### Assignment
Write every record below out exactly; no images.

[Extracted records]
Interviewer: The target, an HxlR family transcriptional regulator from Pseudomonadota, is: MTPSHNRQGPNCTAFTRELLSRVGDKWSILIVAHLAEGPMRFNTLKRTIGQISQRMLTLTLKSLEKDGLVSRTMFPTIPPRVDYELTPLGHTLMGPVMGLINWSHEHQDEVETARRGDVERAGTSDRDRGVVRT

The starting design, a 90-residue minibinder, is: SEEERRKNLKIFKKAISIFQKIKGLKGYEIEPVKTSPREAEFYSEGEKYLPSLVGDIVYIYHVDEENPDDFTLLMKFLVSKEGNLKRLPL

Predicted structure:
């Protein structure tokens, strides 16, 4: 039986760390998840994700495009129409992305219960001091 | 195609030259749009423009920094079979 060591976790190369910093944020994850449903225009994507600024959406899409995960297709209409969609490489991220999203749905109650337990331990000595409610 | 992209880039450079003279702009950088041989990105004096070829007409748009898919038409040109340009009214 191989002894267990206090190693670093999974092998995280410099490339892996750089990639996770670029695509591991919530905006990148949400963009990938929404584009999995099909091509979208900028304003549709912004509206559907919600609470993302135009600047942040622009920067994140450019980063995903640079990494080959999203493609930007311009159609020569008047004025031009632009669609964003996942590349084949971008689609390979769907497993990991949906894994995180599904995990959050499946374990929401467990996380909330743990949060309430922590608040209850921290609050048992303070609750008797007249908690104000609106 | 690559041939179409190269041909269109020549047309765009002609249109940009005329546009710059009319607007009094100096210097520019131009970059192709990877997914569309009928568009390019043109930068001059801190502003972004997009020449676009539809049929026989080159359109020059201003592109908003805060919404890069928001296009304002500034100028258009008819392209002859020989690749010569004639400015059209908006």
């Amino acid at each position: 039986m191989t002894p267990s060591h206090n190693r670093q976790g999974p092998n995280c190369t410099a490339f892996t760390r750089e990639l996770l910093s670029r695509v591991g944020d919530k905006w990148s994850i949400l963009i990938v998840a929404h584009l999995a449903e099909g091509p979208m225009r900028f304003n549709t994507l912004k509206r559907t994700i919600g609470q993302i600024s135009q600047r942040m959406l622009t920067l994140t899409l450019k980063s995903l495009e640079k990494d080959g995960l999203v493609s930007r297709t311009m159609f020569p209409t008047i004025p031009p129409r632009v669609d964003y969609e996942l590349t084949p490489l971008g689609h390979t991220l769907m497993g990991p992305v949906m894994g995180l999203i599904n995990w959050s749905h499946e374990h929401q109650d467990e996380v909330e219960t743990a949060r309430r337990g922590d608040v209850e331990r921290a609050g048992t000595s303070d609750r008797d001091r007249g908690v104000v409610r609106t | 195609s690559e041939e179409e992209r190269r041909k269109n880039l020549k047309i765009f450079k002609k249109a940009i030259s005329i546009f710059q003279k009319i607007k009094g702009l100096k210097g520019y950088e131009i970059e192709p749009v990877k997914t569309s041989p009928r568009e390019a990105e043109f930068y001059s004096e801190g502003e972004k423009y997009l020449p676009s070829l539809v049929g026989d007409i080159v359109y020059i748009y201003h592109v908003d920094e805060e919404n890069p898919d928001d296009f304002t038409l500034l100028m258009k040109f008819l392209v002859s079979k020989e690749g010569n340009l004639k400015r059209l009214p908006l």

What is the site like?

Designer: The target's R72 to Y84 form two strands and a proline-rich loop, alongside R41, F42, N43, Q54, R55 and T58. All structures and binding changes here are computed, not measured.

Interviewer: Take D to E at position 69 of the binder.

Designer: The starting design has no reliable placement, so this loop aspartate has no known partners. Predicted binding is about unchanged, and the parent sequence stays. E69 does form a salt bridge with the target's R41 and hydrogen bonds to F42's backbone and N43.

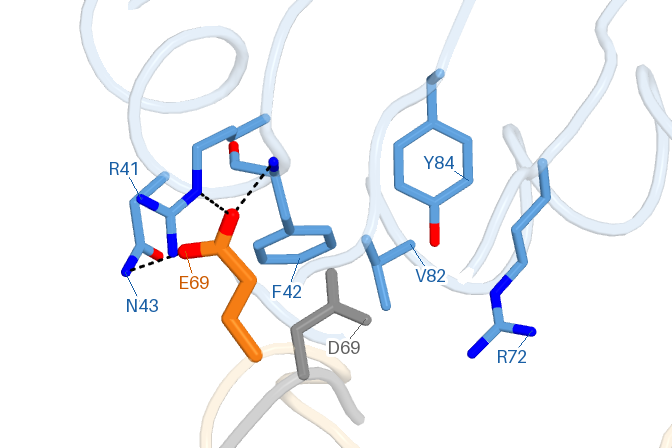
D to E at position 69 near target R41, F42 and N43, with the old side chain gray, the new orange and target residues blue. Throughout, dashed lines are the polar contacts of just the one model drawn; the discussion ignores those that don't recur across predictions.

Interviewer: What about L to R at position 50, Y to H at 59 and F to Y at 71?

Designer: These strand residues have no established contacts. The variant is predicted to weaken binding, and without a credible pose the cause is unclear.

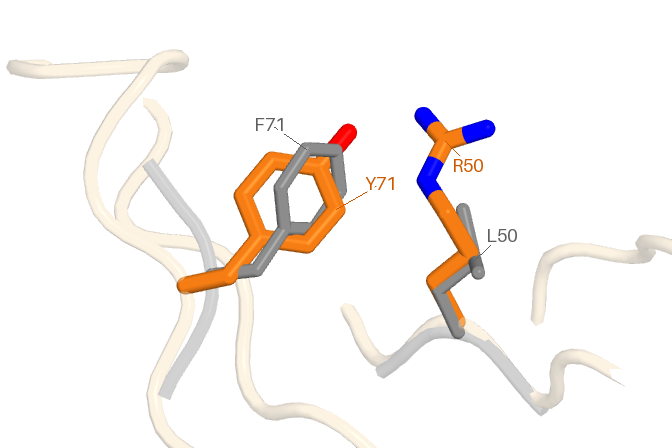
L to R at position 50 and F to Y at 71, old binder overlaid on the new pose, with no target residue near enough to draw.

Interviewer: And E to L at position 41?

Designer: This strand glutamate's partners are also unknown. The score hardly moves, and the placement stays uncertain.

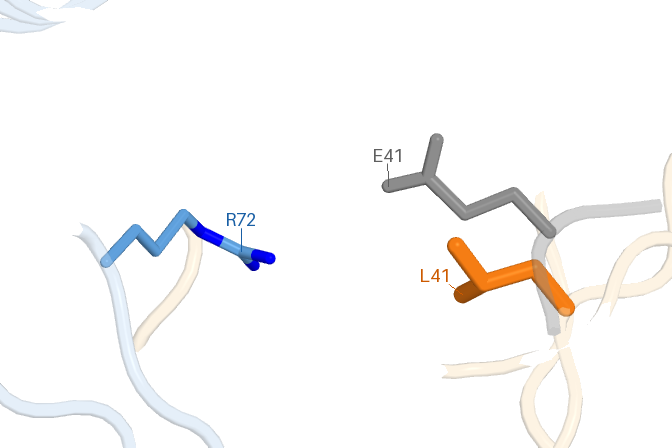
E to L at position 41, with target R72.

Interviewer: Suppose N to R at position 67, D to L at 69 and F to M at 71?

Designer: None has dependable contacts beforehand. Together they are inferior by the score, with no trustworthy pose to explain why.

### Answer to this task
Interviewer: The target, an HxlR family transcriptional regulator from Pseudomonadota, is: MTPSHNRQGPNCTAFTRELLSRVGDKWSILIVAHLAEGPMRFNTLKRTIGQISQRMLTLTLKSLEKDGLVSRTMFPTIPPRVDYELTPLGHTLMGPVMGLINWSHEHQDEVETARRGDVERAGTSDRDRGVVRT

The starting design, a 90-residue minibinder, is: SEEERRKNLKIFKKAISIFQKIKGLKGYEIEPVKTSPREAEFYSEGEKYLPSLVGDIVYIYHVDEENPDDFTLLMKFLVSKEGNLKRLPL

Predicted structure:
């Protein structure tokens, strides 16, 4: 039986760390998840994700495009129409992305219960001091 | 195609030259749009423009920094079979 060591976790190369910093944020994850449903225009994507600024959406899409995960297709209409969609490489991220999203749905109650337990331990000595409610 | 992209880039450079003279702009950088041989990105004096070829007409748009898919038409040109340009009214 191989002894267990206090190693670093999974092998995280410099490339892996750089990639996770670029695509591991919530905006990148949400963009990938929404584009999995099909091509979208900028304003549709912004509206559907919600609470993302135009600047942040622009920067994140450019980063995903640079990494080959999203493609930007311009159609020569008047004025031009632009669609964003996942590349084949971008689609390979769907497993990991949906894994995180599904995990959050499946374990929401467990996380909330743990949060309430922590608040209850921290609050048992303070609750008797007249908690104000609106 | 690559041939179409190269041909269109020549047309765009002609249109940009005329546009710059009319607007009094100096210097520019131009970059192709990877997914569309009928568009390019043109930068001059801190502003972004997009020449676009539809049929026989080159359109020059201003592109908003805060919404890069928001296009304002500034100028258009008819392209002859020989690749010569004639400015059209908006």
């Amino acid at each position: 039986m191989t002894p267990s060591h206090n190693r670093q976790g999974p092998n995280c190369t410099a490339f892996t760390r750089e990639l996770l910093s670029r695509v591991g944020d919530k905006w990148s994850i949400l963009i990938v998840a929404h584009l999995a449903e099909g091509p979208m225009r900028f304003n549709t994507l912004k509206r559907t994700i919600g609470q993302i600024s135009q600047r942040m959406l622009t920067l994140t899409l450019k980063s995903l495009e640079k990494d080959g995960l999203v493609s930007r297709t311009m159609f020569p209409t008047i004025p031009p129409r632009v669609d964003y969609e996942l590349t084949p490489l971008g689609h390979t991220l769907m497993g990991p992305v949906m894994g995180l999203i599904n995990w959050s749905h499946e374990h929401q109650d467990e996380v909330e219960t743990a949060r309430r337990g922590d608040v209850e331990r921290a609050g048992t000595s303070d609750r008797d001091r007249g908690v104000v409610r609106t | 195609s690559e041939e179409e992209r190269r041909k269109n880039l020549k047309i765009f450079k002609k249109a940009i030259s005329i546009f710059q003279k009319i607007k009094g702009l100096k210097g520019y950088e131009i970059e192709p749009v990877k997914t569309s041989p009928r568009e390019a990105e043109f930068y001059s004096e801190g502003e972004k423009y997009l020449p676009s070829l539809v049929g026989d007409i080159v359109y020059i748009y201003h592109v908003d920094e805060e919404n890069p898919d928001d296009f304002t038409l500034l100028m258009k040109f008819l392209v002859s079979k020989e690749g010569n340009l004639k400015r059209l009214p908006l």

What is the site like?

Designer: The target's R72 to Y84 form two strands and a proline-rich loop, alongside R41, F42, N43, Q54, R55 and T58. All structures and binding changes here are computed, not measured.

Interviewer: Take D to E at position 69 of the binder.

Designer: The starting design has no reliable placement, so this loop aspartate has no known partners. Predicted binding is about unchanged, and the parent sequence stays. E69 does form a salt bridge with the target's R41 and hydrogen bonds to F42's backbone and N43.

D to E at position 69 near target R41, F42 and N43, with the old side chain gray, the new orange and target residues blue. Throughout, dashed lines are the polar contacts of just the one model drawn; the discussion ignores those that don't recur across predictions.

Interviewer: What about L to R at position 50, Y to H at 59 and F to Y at 71?

Designer: These strand residues have no established contacts. The variant is predicted to weaken binding, and without a credible pose the cause is unclear.

L to R at position 50 and F to Y at 71, old binder overlaid on the new pose, with no target residue near enough to draw.

Interviewer: And E to L at position 41?

Designer: This strand glutamate's partners are also unknown. The score hardly moves, and the placement stays uncertain.

E to L at position 41, with target R72.

Interviewer: Suppose N to R at position 67, D to L at 69 and F to M at 71?

Designer: None has dependable contacts beforehand. Together they are inferior by the score, with no trustworthy pose to explain why.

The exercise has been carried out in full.